Sunday saw the first of the twelve race J-Tour Pro/Am series get underway with a 162-kilometer jaunt around a roller-coastering 6-kilometer course up in Gunma Prefecture, a sleepy little place in the mountains about an hour outside of Tokyo. An hour before the start the sun finally made an appearance after 2 days of rain and started to dry out the road, which was timely, as the course was an accident waiting to happen, with narrow, tight bends on the descent leaving little room for the 160 riders crammed onto the tarmac.
The gun went off and I charged to the front, primarily to get safely down the hill first time round, but within 3kms a quick look over my shoulder revealed that I was somehow leading a group of 10 – an early breakaway! Surprising, and completely unintentional. Despite having no time for a decent warm-up though I felt good, and soon we all got into a nice rhythm, the line buzzing along smooth and crisp. Six laps in and we had a lead of 2.20 over the disintegrating chasers. I reminded myself to eat and drink regularly, tried to calm myself down as much as was possible at 39km/hr per lap, and was really starting to enjoy myself! There I was, the only amateur, mixing it with the big boys! Around 70kms in I had one of those moments, one of those treasures – Jean Bobet, in his wonderful book `Tomorrow, We Ride`, describes it as `La Volupte` - some might call it an epiphany, a transcendental moment.
Bobet does a much better job than I could of putting into words…
…it is delicate, intimate and ephemeral. It arrives, it takes hold of you, sweeps you up and then leaves you again. It is for you alone. It is a combination of speed and ease, force and grace. It is pure happiness.

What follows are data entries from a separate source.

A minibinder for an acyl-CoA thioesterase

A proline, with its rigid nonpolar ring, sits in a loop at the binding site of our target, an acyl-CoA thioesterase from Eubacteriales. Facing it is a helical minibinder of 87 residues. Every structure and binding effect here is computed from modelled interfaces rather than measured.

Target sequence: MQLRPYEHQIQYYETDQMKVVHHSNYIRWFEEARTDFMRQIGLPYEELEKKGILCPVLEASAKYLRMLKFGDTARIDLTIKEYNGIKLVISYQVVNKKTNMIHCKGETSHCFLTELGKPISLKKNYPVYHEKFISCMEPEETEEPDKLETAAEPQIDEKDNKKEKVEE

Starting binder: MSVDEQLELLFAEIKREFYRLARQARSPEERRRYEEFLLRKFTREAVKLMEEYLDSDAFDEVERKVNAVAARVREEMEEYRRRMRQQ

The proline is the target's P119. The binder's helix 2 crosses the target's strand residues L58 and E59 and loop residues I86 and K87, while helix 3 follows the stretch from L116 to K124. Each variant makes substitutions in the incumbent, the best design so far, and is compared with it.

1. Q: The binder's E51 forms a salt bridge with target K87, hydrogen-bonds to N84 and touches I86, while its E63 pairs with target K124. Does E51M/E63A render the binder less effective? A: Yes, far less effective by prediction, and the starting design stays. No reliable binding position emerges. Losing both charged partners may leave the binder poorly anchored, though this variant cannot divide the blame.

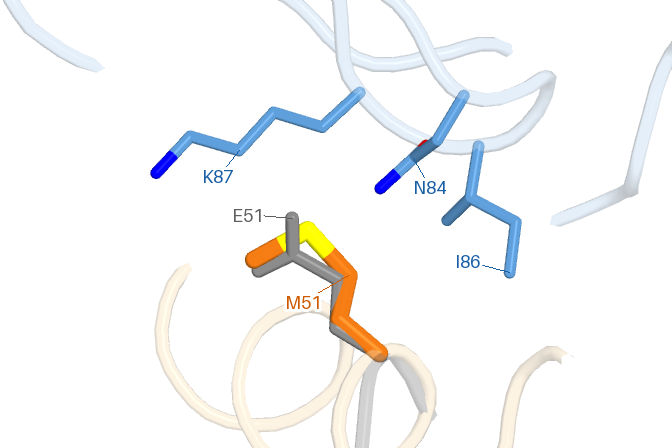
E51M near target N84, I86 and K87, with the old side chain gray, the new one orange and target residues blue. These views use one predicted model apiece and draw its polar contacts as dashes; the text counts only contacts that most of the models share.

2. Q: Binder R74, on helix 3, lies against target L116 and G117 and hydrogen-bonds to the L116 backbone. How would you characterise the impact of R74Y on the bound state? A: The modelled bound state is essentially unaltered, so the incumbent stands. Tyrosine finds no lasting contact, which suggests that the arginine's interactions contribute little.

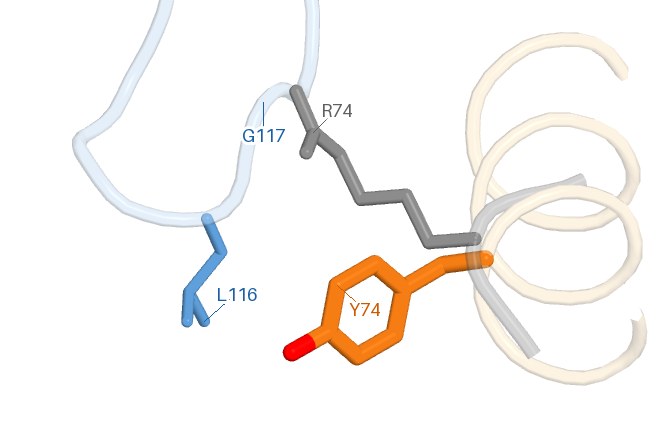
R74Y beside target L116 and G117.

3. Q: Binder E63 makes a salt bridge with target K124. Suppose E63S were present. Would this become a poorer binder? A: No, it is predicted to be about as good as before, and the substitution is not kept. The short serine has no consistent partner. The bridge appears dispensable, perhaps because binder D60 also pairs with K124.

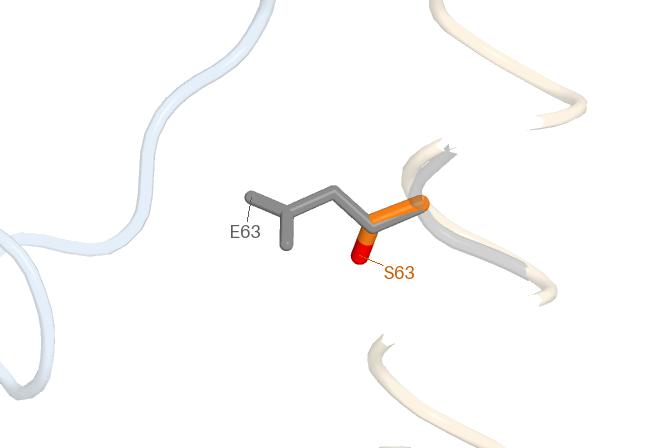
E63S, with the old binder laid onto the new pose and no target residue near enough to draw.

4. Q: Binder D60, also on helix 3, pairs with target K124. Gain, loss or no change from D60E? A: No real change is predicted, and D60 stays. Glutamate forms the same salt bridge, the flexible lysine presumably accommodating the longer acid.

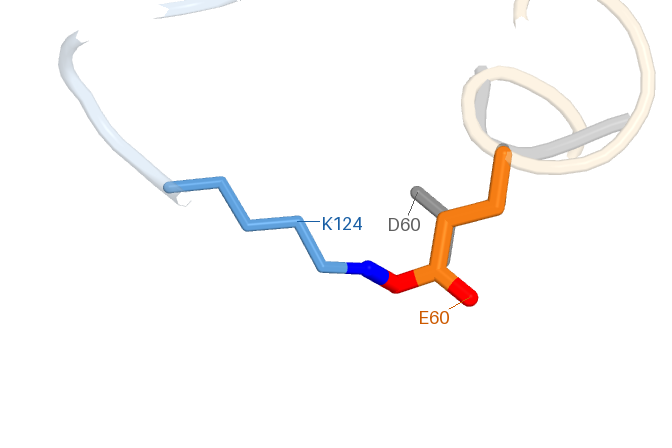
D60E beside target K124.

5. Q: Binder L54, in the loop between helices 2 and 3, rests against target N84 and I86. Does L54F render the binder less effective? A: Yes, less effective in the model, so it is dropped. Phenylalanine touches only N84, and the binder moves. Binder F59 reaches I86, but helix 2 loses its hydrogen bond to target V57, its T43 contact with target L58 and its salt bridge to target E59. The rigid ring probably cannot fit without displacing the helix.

There I was, experiencing something like that. I was flying. And as soon as it came, I thought, `Oh, this cannot last… And it didn’t. At 120kms our lead had been cut to 40 seconds by a rabid, frothing-at-the-gills pack of chasers. My legs were going, almost imperceptibly at first, but there it was, that telltale ache, deep in the thigh muscle, on the last few yards for the umpteenth time up that pesky little hill before the finish. I tell you, 27 laps of a 6km course is no picnic, the psychological drag of knowing what’s coming really starts to take its toll. Yet still I felt reasonably good. Still, I dreamed, I might just sneak a win here…
The Blitzen-Utsonimiya team with the race winner Takayuki Naganuma
By 140kms they were getting closer, we could see them through the trees on the hill, but still the legs turned, still the wheels whirred and the kilometers fell away. We increased the pace, dropped two more guys from the original 10 to leave us at 4. Then at 148kms, the chasers, 6 of them, they finally got us, and yet, and maaaaaybe, I might just make it. One of them attacks, I follow, another comes, and another, I chase back on, just 12kms to go, twice up the hill, then the finish! Another attack, I’ll just follow this one and then maybe I’ll
Oh no you won’t. You’ll do nothing of the sort. They’ve gone. The riders have gone. And the legs have gone. Spaghetti. Overcooked, cheap, old spaghetti. Not a bean left in the engine. Hit the wall? Hit the ceiling more like. Dropped from a very great height onto a concrete slab, more like. Some guys came along and I tried desperately to grab the last wheel, with every fiber straining, my face contorted like a monkey on hallucinogens, but to no avail. That ship had set, and off she sailed…
Three members of the Massa Team
In truth I’d been on the rivet for a few laps before the spectacular implosion, but the adrenalin had been coursing to such an extent that I’d somehow overridden my fatigue. I had the power up to about 120kms, but the course was just too much, too soon. Back to the training grounds it is, before my next visit to the Wheel of Torment!